Cassazione: la liquidazione sotto i minimi tariffari è illegittima anche nel merito ex art. 360 n. 3 c.p.c. (Cass. civ. Sez. Lavoro n. 19414 del 12.06.2026)
Principi di diritto (Massima)
La liquidazione dei compensi professionali e delle spese di lite, operata ai sensi del d.m. n. 55/2014, come modificato dal d.m. n. 37/2018, non può scendere al di sotto dei valori minimi ivi previsti, avendo tali valori carattere inderogabile. In presenza di una nota specifica prodotta dalla parte vittoriosa, il giudice ha l’onere di motivare adeguatamente l’eliminazione o la riduzione delle singole voci, al fine di consentire il sindacato di legittimità sulla conformità della liquidazione agli atti e ai parametri di legge. La violazione dei minimi tariffari integra, pertanto, un error in iudicando censurabile in cassazione ai sensi dell’art. 360, primo comma, n. 3, c.p.c., anche quando la statuizione censurata concerne esclusivamente le spese di lite.
Il Fatto
La Corte d’appello di Napoli, pronunciando sull’impugnazione del lavoratore avverso la sentenza del Tribunale di Nola, aveva respinto il gravame che investiva esclusivamente la statuizione sulle spese processuali. Il giudice di prime cure aveva liquidato il compenso in misura pari a un importo inferiore al minimo tariffario, ritenendo la controversia di valore indeterminabile ma di modesta rilevanza giuridica.

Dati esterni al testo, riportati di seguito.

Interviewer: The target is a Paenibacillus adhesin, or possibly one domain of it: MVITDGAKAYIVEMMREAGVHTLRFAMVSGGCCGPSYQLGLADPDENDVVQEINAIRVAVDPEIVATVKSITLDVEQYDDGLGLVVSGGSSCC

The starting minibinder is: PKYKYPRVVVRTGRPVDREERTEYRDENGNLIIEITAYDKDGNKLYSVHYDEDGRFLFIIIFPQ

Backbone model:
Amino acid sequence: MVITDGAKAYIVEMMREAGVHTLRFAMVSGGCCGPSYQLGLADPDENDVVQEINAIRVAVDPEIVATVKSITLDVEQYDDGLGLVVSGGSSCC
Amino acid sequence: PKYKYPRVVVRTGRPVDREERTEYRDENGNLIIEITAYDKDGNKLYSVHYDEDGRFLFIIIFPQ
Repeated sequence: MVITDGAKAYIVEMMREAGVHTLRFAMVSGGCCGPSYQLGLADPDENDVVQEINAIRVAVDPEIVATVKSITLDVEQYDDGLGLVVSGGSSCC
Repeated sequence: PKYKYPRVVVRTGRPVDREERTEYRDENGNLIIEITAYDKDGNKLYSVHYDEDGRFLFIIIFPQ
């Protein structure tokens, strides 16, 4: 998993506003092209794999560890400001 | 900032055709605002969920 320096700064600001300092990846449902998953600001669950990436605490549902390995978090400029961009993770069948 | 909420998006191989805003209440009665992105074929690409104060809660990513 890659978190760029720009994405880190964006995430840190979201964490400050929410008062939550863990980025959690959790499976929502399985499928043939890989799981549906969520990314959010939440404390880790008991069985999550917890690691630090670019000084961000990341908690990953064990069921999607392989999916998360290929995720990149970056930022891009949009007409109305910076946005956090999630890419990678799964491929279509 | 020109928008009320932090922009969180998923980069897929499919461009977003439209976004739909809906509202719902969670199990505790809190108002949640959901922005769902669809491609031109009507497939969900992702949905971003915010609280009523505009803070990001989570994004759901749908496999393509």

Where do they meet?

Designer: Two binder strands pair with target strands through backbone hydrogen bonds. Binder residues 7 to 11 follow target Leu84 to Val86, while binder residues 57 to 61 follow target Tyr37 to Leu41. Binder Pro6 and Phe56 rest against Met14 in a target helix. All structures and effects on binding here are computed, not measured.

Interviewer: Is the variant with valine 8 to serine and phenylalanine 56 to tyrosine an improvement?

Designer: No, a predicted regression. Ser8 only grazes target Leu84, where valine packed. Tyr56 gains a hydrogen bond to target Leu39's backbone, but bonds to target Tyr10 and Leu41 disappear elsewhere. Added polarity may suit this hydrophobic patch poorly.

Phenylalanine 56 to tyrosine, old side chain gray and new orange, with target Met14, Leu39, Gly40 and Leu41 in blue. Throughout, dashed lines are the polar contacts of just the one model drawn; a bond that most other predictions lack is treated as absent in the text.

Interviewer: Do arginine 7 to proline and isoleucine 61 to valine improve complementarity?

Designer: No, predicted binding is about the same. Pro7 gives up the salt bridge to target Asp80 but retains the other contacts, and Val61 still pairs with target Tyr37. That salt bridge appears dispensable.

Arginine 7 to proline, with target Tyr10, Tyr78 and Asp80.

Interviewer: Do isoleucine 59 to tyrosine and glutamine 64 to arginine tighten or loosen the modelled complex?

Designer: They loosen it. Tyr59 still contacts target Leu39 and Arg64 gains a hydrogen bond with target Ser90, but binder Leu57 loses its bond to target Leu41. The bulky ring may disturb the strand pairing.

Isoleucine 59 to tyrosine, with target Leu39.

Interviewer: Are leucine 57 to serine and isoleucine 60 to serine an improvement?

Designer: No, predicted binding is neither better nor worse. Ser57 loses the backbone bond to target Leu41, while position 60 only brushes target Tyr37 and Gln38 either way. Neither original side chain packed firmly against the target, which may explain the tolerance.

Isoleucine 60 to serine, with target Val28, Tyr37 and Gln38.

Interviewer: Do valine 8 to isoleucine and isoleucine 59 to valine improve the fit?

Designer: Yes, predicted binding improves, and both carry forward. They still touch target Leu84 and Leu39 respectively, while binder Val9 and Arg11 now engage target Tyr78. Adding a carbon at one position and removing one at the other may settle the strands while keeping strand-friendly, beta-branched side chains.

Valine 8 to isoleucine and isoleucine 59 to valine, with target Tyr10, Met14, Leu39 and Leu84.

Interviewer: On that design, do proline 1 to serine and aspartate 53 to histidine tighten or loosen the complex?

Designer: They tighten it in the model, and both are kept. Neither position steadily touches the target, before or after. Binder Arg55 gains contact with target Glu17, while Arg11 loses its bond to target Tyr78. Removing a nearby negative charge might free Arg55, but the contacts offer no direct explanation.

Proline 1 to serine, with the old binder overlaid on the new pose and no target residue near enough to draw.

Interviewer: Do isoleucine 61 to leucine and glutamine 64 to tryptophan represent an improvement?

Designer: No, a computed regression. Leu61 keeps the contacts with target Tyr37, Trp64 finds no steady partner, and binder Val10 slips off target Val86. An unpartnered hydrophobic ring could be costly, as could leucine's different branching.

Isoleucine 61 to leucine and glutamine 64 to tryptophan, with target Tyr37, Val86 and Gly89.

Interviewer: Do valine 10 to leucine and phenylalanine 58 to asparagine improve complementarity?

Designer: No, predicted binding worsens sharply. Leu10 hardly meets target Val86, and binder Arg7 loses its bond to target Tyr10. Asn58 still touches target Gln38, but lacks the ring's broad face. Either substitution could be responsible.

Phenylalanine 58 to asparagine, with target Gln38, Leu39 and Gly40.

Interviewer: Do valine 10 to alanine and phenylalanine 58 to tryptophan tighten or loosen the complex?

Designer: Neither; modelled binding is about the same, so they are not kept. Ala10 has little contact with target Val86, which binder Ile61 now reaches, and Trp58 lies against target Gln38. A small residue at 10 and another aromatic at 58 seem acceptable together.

Il lavoratore ha quindi proposto ricorso per cassazione, deducendo un unico motivo, illustrato anche con memoria, con cui ha denunciato la violazione degli artt. 91 c.p.c. e 4, d.m. n. 55/2014, per essere stato liquidato un importo al di sotto dei minimi tariffari previsti per lo scaglione di riferimento. L’INPS ha resistito con controricorso.
La Motivazione della Corte
La Cassazione ha preliminarmente chiarito che la scelta dello scaglione di valore, basata sul principio per cui la controversia sull’accertamento del diritto all’iscrizione negli elenchi dei braccianti agricoli è di valore indeterminabile, non era oggetto di censura. La contestazione riguardava, piuttosto, la liquidazione del compenso in misura inferiore al minimo previsto per lo scaglione individuato.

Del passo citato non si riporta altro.